**Required action:** Below is a listing. Set down exactly the lines from the one containing "The starting nanobody, numbered" through the one containing "Predicted starting complex, target", both ends included, and leave out the rest.

**Dataset content:**

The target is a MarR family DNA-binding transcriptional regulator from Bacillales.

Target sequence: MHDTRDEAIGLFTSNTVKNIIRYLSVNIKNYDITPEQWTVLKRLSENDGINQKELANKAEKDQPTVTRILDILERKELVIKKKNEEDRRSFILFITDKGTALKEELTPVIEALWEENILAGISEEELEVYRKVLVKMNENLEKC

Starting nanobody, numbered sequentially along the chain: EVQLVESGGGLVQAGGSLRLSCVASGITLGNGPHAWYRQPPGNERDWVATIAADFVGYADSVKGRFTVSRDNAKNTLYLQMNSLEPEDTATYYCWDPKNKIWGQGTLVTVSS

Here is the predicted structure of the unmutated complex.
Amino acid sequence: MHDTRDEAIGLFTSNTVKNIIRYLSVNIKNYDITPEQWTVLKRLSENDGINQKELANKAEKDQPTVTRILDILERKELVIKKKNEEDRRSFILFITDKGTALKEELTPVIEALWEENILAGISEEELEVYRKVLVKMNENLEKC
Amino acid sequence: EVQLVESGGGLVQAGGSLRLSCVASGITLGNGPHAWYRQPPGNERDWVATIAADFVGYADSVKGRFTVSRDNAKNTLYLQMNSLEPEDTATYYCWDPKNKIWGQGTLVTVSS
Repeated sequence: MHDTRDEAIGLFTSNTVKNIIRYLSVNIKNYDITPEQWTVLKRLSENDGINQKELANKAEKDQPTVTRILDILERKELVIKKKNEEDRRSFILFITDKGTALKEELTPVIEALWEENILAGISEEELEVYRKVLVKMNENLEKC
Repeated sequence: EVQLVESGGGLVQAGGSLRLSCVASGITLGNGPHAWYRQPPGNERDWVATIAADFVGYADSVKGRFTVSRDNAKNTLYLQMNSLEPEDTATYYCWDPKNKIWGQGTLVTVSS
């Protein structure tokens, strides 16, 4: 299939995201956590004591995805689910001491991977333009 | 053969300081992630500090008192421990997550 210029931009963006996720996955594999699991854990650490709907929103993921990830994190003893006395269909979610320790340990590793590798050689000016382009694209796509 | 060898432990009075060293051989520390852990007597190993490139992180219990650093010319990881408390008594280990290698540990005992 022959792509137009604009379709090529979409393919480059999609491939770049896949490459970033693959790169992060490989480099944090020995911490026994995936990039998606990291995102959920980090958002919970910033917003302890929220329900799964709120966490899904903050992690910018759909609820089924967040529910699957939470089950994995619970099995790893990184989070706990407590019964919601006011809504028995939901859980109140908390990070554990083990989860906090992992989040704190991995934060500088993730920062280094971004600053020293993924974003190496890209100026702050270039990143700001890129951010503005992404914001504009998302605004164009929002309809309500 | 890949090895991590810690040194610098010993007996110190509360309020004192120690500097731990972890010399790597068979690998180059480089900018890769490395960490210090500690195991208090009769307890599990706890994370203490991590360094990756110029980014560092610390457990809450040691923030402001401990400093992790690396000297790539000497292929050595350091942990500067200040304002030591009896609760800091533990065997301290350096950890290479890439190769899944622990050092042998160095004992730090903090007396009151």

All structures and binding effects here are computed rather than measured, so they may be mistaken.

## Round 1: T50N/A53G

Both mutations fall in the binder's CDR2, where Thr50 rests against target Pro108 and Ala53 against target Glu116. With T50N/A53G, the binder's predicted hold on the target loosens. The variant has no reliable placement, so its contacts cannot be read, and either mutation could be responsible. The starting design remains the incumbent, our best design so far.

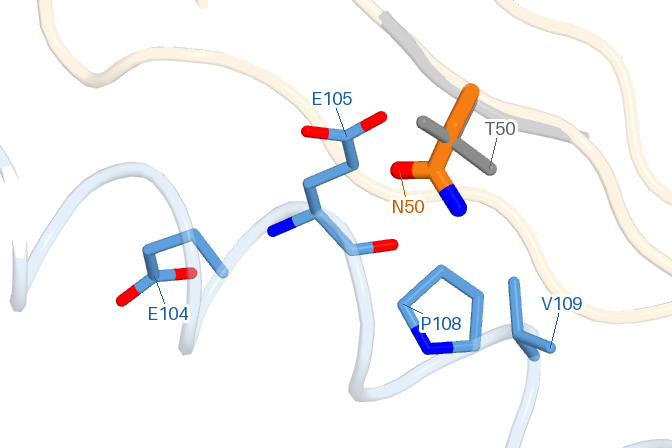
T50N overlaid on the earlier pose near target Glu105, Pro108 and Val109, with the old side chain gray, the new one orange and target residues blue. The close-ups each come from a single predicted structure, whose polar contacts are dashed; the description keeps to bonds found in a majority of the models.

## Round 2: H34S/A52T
...
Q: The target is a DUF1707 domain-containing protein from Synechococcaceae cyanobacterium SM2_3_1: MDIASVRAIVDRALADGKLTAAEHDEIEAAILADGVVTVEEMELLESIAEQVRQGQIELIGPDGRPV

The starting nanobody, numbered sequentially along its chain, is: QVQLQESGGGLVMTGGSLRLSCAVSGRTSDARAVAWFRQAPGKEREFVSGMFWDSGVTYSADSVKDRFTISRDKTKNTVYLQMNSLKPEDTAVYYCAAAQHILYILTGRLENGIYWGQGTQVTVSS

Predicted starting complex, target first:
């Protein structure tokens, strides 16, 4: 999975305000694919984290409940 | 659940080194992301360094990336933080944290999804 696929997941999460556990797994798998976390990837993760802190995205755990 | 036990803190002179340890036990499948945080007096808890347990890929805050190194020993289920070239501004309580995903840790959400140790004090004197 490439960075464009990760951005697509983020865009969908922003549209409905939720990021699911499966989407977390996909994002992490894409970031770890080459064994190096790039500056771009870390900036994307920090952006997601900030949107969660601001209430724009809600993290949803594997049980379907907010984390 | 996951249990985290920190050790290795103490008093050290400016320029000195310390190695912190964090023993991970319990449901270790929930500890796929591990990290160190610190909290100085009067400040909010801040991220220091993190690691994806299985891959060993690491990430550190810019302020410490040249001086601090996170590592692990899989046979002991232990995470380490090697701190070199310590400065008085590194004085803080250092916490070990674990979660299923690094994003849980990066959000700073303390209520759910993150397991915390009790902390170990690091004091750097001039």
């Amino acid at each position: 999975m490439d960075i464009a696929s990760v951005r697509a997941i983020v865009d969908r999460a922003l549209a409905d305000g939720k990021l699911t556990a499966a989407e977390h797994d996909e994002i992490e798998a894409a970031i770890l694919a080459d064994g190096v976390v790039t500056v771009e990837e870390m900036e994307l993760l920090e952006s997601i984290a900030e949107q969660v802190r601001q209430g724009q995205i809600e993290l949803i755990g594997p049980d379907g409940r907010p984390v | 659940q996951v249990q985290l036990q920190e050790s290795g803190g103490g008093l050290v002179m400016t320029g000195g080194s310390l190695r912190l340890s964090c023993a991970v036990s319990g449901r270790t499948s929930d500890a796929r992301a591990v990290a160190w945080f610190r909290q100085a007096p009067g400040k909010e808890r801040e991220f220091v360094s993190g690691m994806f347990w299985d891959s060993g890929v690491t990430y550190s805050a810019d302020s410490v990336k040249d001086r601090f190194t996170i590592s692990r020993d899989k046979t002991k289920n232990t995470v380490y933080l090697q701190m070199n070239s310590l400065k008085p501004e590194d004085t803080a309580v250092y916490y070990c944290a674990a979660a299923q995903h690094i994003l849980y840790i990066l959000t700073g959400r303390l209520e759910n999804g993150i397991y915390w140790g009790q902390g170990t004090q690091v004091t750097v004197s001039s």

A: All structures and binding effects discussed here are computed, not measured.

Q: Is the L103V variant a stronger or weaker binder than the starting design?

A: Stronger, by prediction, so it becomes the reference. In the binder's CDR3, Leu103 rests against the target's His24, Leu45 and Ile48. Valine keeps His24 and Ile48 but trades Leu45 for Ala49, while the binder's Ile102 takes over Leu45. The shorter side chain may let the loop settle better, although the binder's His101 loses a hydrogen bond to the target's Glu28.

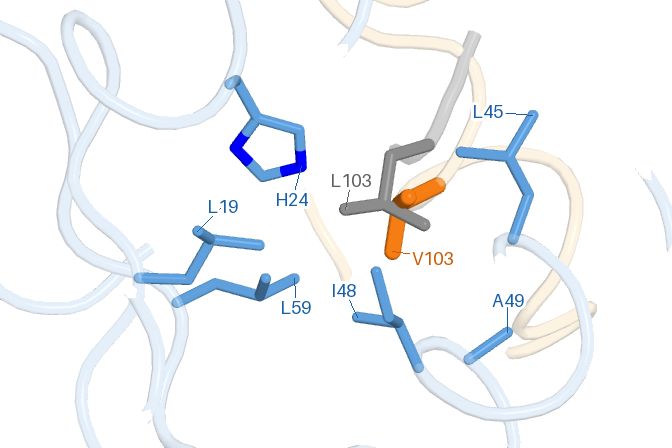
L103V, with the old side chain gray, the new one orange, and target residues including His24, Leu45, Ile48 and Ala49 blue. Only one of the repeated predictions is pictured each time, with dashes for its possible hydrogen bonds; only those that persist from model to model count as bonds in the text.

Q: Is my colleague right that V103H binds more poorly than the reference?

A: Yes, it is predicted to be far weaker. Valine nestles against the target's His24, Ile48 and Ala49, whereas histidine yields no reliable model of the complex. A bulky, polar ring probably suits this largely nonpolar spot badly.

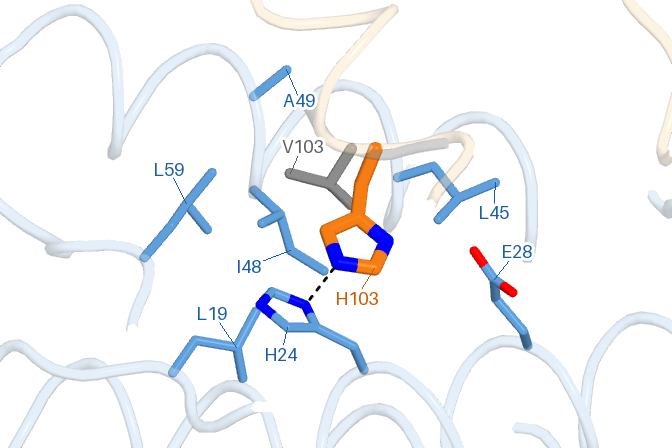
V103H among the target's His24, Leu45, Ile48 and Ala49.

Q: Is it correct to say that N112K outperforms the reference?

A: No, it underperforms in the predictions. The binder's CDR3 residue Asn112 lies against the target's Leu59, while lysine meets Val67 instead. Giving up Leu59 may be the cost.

**Solution to this task:**
The starting nanobody, numbered sequentially along its chain, is: QVQLQESGGGLVMTGGSLRLSCAVSGRTSDARAVAWFRQAPGKEREFVSGMFWDSGVTYSADSVKDRFTISRDKTKNTVYLQMNSLKPEDTAVYYCAAAQHILYILTGRLENGIYWGQGTQVTVSS

Predicted starting complex, target first:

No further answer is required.